First Woman General Officer in U.S. Armed Forces

Anna Mae McCabe Hays was the first woman general officer of the U.S. Armed Forces and the 13th Chief of the Army Nurse Corps. Her contributions to the Army improved care for patients and opportunities for women.

Born in Buffalo, N.Y., on Feb. 16, 1920 to Salvation Army officer parents, Hays long wanted to become a nurse. The family moved to Allentown, Pa., in 1932.  After high school, Hays attended Allentown General Hospital School of Nursing, graduating in 1941. She later earned a BS in Nursing from Columbia University and MS in Nursing from Catholic University of Washington, DC. 

Hays entered the Army in 1942 and rose to lead the Army Nurse Corps and achieve the highest rank possible for women of her time. She retired in 1971, as the 13th Chief of the Army Nurse Corps at the rank of brigadier general.
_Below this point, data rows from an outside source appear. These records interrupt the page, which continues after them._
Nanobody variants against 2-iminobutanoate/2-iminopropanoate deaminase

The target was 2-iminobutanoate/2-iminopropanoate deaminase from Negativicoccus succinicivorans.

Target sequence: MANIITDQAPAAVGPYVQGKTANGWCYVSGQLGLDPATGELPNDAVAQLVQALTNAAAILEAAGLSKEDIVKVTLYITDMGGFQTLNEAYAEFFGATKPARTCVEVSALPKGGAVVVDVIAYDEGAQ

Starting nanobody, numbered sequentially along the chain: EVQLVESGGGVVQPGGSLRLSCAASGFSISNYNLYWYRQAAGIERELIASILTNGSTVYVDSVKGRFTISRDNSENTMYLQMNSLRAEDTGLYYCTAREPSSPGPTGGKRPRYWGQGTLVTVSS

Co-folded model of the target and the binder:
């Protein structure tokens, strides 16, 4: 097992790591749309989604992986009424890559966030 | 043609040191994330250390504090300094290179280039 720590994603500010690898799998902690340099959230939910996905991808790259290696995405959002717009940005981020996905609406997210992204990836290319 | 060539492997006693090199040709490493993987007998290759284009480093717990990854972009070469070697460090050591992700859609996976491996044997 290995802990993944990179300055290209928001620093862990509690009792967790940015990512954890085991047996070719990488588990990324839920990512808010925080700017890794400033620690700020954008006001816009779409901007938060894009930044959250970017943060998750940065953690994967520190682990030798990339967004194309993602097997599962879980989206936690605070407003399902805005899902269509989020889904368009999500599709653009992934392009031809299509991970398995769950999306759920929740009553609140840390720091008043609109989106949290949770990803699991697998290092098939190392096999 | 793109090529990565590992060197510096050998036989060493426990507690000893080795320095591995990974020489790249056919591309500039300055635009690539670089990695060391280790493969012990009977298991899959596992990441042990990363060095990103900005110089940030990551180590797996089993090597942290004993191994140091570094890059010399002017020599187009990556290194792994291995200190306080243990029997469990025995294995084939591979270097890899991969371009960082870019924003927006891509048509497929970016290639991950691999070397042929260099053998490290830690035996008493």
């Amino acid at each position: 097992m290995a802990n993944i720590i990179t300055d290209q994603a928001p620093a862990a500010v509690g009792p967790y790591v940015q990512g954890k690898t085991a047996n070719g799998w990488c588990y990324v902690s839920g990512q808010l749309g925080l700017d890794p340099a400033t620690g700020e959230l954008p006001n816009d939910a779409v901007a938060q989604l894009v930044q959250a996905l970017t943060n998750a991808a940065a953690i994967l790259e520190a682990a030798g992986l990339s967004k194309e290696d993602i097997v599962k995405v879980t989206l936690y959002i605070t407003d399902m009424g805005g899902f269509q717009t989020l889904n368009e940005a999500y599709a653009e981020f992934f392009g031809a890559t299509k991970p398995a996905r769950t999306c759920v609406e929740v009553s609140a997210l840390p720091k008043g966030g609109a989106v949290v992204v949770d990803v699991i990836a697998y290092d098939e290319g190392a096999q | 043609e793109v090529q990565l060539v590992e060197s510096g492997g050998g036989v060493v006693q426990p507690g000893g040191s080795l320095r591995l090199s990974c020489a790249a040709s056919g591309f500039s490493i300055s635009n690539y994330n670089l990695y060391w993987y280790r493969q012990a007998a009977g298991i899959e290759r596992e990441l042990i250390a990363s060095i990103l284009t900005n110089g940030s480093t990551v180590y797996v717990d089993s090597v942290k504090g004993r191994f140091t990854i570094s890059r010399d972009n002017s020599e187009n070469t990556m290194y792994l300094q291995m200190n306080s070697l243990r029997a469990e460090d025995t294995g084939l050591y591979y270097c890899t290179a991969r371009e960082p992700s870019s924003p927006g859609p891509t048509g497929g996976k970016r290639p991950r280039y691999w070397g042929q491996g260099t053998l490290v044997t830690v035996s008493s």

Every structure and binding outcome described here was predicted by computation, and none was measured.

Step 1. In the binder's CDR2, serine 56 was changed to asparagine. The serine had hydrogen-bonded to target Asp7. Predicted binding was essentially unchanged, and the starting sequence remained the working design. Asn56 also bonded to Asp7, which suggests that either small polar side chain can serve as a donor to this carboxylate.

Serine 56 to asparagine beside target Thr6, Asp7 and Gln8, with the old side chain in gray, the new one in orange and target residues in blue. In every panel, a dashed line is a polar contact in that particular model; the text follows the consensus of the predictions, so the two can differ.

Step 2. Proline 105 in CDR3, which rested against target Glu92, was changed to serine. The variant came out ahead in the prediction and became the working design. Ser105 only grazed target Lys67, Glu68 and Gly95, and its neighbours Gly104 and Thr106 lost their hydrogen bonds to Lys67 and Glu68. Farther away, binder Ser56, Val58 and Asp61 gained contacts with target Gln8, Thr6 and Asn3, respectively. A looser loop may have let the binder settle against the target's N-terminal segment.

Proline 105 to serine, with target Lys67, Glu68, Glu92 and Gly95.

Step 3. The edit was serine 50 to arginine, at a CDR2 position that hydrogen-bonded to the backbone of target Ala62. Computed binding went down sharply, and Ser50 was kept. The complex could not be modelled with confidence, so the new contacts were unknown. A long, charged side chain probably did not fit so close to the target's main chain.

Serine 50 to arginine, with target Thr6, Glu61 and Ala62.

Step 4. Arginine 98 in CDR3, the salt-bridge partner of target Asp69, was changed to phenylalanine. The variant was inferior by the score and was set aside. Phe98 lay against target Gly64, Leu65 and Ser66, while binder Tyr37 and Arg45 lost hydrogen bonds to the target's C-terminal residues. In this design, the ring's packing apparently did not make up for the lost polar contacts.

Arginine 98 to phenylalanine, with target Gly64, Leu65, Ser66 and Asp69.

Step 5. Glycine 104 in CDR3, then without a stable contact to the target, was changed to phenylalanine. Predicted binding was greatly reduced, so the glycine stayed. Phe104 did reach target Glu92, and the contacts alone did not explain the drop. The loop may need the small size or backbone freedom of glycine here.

During her 30-year Army career, Hays cared for the ill and injured of every rank, from the most junior soldiers to the commander in chief.  She tended to patients in primitive conditions in India during World War II with the 20th General Hospital; in frigid Korea with the 4th Field Hospital; and at stateside hospitals, including Walter Reed, where Hays was head nurse of the Emergency Room. When President Dwight D. Eisenhower was hospitalized at Walter Reed, Hays was one of three private nurses assigned to his care. She developed a friendship with the Eisenhower family that lasted decades.

Hays had provided front line care in two wars when she was sworn in on Sept. 1, 1967 as the 13th Chief of the Army Nurse Corps. In that role, Hays worked to increase the number of nurses in the Army, their educational opportunities and nursing standards, and recommended changes that allowed women to remain in the Army during and after pregnancy.

On June 11, 1970, Hays and Elizabeth Hoisington, Director of the Women’s Army Corps, were promoted to brigadier general, the first women to wear stars. Hays’ star was pinned on first in the ceremony, making her the first female general officer.  Brig. Gen. Hays retired from the Army on Aug. 31, 1971. Her awards include the Distinguished Service Medal and the Legion of Merit with Oak Leaf Cluster.

Brig. Gen. Hays died on Jan. 7, 2018 at Knollwood Retirement Facility in Washington, D.C. at the age of 97. She was buried with full military honors in Grandview Cemetery, Allentown, Pa. Her husband, William A. Hays, died in 1962.

A scholarship in her name was established at Northampton Community College Foundation, 3835 Green Pond Road, Bethlehem, PA 18020.

In March 2018, Brig. Gen. Hayes was inducted into the U.S. Army Women’s Foundation Hall of Fame.